───── Dataset content ─────
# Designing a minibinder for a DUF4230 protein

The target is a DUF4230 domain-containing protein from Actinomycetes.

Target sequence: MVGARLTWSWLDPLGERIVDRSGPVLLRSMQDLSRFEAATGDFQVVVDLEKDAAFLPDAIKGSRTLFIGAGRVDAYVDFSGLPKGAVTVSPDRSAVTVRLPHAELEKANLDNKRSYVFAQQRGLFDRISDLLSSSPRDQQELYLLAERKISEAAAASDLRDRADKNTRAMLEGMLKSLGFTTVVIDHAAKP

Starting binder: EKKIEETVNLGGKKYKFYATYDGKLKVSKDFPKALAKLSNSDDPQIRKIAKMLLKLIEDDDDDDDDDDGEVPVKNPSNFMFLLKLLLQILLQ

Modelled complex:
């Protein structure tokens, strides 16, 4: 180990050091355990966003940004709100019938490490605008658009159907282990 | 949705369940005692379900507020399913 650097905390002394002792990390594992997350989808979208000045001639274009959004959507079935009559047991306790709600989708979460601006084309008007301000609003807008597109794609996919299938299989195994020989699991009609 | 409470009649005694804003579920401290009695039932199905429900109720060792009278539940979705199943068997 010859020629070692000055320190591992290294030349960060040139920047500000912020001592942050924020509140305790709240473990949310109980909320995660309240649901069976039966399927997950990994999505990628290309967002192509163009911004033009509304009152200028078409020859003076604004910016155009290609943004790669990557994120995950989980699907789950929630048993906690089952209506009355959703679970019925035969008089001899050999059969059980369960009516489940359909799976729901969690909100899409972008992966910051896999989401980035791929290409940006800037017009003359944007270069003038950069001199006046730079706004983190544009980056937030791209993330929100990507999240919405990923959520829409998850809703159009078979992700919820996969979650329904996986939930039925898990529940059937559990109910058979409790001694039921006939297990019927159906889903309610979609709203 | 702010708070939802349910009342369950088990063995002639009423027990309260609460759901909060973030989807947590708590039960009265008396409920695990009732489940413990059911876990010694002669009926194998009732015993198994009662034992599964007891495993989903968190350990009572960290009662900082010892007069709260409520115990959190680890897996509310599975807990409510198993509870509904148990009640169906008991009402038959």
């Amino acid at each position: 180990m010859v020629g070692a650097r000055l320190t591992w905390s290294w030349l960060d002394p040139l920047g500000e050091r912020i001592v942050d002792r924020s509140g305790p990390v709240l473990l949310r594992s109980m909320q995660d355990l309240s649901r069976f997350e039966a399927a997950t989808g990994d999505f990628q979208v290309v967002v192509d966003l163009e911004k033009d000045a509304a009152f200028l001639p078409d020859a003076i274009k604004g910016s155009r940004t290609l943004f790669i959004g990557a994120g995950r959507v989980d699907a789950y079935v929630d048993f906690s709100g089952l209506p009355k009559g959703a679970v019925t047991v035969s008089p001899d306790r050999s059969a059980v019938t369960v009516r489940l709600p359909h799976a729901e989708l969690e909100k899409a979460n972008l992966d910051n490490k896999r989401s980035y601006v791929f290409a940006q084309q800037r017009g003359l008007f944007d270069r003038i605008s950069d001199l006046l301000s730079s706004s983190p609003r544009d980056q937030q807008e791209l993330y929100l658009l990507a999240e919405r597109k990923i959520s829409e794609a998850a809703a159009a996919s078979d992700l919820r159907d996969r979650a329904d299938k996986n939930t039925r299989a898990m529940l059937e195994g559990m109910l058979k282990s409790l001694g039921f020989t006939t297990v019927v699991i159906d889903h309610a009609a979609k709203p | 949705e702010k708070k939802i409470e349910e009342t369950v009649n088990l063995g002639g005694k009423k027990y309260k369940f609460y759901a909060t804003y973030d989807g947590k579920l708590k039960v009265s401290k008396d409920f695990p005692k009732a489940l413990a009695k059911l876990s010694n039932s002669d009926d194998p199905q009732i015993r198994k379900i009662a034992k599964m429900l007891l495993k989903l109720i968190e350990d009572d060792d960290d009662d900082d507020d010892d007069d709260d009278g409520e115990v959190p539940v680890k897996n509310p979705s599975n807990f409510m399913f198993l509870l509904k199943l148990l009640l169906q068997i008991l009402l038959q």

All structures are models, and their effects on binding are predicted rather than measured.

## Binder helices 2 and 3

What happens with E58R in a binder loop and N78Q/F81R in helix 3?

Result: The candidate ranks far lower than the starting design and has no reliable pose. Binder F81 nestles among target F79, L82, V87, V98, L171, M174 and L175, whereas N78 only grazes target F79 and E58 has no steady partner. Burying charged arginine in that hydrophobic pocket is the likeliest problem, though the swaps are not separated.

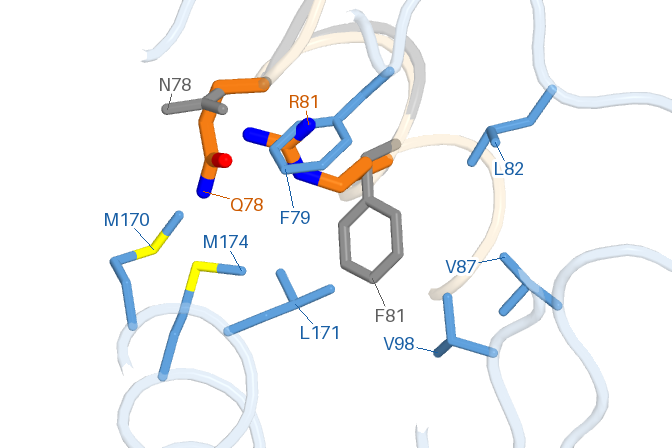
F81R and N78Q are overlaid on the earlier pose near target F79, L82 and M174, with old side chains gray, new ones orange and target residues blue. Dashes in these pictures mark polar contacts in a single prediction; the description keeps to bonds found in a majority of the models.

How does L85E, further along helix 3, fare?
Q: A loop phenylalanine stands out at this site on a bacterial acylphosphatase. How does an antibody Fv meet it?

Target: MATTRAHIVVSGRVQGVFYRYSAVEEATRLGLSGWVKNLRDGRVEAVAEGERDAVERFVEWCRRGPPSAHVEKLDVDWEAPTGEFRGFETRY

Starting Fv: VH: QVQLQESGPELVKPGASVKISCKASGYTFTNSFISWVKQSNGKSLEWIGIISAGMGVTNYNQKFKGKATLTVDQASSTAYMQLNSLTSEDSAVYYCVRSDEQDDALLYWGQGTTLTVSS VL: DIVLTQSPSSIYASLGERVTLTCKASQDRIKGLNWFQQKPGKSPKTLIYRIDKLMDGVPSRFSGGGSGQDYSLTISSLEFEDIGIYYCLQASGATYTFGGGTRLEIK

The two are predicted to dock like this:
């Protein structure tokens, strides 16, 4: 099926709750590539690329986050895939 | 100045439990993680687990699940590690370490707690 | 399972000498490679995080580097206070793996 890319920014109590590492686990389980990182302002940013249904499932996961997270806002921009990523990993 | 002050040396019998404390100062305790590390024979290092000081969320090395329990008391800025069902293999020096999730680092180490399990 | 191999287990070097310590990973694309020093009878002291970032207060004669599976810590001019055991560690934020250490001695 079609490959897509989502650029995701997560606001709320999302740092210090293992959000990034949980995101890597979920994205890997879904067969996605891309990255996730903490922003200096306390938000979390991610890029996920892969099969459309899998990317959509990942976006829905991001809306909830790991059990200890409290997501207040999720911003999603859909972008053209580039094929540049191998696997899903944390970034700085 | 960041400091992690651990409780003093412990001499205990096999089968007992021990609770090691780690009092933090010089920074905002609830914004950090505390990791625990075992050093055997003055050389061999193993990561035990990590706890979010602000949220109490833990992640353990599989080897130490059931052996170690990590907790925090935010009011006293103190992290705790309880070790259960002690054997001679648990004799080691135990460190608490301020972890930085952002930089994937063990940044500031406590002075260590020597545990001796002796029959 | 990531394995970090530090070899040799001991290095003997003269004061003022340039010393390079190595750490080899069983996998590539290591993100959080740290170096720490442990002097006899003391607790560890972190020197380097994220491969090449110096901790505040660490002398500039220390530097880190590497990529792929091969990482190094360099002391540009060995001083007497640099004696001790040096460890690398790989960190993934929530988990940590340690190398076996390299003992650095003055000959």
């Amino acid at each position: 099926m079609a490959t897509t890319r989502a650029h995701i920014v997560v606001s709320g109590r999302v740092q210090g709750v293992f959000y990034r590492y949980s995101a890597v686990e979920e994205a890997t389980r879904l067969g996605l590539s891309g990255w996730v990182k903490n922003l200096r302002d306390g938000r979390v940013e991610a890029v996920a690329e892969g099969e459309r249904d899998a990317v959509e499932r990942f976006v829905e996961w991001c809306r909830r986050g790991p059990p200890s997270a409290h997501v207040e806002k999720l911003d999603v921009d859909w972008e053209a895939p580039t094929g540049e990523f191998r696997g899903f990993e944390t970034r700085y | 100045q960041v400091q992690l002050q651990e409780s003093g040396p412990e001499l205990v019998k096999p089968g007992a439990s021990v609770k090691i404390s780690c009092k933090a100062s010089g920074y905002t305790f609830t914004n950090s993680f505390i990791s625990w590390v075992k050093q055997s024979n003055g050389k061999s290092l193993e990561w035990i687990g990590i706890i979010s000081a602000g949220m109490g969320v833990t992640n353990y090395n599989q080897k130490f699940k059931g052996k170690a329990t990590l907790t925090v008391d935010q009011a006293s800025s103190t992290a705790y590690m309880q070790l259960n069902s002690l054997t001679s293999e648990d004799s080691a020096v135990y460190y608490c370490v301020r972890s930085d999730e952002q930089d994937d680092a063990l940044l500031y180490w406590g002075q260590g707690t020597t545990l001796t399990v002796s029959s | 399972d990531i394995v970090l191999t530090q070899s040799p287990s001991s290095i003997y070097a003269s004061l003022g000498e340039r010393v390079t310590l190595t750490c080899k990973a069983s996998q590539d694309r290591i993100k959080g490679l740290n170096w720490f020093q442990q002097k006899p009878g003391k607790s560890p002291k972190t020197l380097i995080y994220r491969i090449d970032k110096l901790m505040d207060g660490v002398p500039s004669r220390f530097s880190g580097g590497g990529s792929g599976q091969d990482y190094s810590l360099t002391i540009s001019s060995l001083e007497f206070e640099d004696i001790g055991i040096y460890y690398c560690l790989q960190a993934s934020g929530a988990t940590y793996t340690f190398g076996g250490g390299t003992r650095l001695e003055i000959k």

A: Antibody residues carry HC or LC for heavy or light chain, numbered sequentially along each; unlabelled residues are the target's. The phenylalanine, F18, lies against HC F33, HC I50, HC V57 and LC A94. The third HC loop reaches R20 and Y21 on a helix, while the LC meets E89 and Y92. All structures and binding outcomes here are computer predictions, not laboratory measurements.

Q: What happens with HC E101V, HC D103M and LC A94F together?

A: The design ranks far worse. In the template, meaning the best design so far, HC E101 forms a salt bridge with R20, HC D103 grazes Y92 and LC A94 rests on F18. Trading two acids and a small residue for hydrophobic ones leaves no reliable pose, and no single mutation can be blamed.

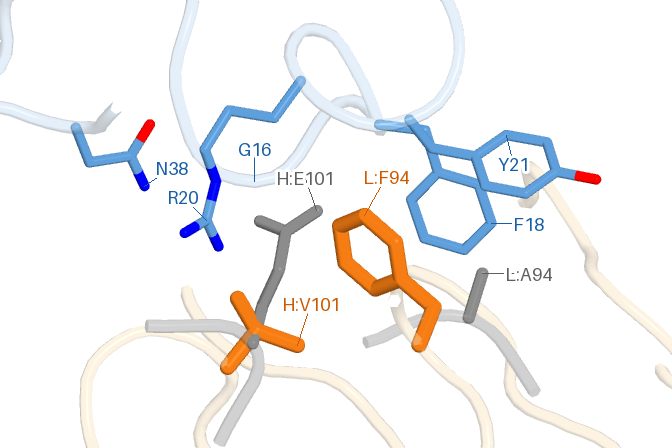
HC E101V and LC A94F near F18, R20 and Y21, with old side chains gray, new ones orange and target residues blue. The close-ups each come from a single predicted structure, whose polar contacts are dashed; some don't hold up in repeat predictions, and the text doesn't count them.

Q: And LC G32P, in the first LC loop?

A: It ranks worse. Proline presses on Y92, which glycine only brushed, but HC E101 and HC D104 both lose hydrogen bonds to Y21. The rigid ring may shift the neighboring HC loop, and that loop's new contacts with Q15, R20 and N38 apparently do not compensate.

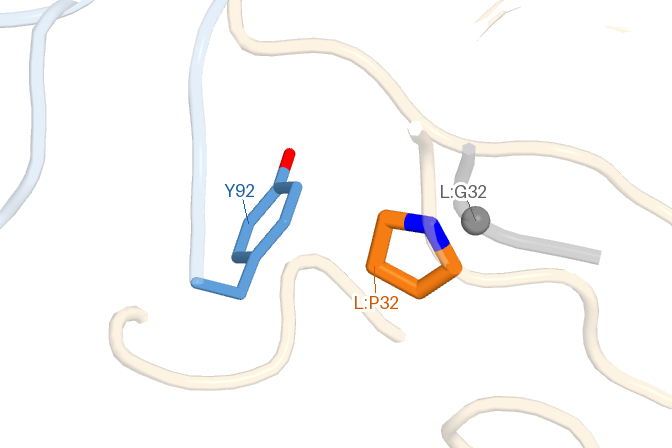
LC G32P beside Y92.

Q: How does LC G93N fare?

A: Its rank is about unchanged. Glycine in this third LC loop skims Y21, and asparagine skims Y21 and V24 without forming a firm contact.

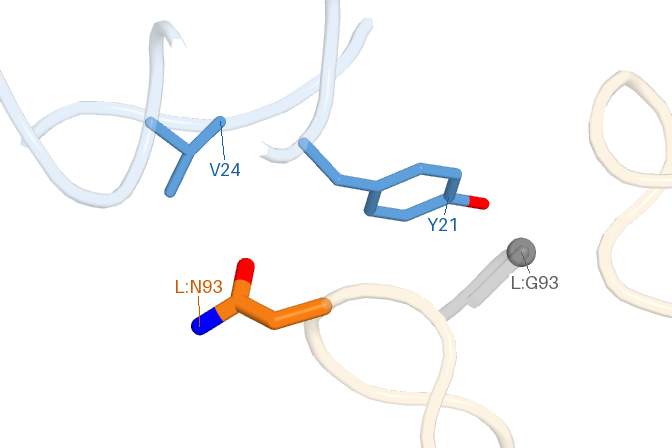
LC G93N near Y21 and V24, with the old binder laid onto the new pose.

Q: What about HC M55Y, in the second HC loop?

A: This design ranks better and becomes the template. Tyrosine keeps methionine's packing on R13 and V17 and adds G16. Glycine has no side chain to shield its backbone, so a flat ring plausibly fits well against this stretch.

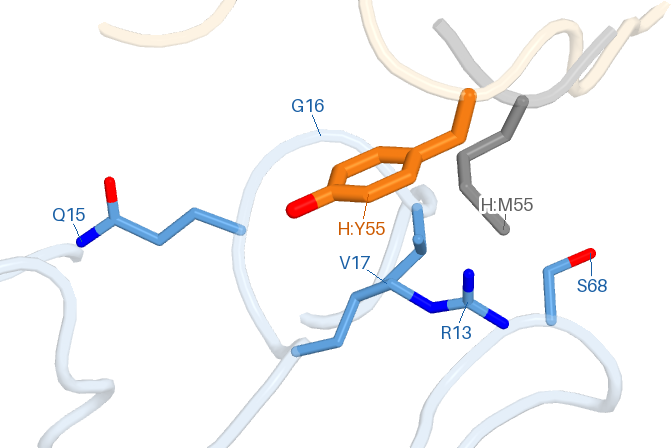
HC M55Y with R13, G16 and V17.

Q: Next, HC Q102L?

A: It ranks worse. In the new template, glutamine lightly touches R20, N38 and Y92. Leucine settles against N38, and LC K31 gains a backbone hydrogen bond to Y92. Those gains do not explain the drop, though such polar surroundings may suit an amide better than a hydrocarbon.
─────
Find all the lines with "ring" in the data and copy them.

Response area>
A: It ranks worse. Proline presses on Y92, which glycine only brushed, but HC E101 and HC D104 both lose hydrogen bonds to Y21. The rigid ring may shift the neighboring HC loop, and that loop's new contacts with Q15, R20 and N38 apparently do not compensate.
A: This design ranks better and becomes the template. Tyrosine keeps methionine's packing on R13 and V17 and adds G16. Glycine has no side chain to shield its backbone, so a flat ring plausibly fits well against this stretch.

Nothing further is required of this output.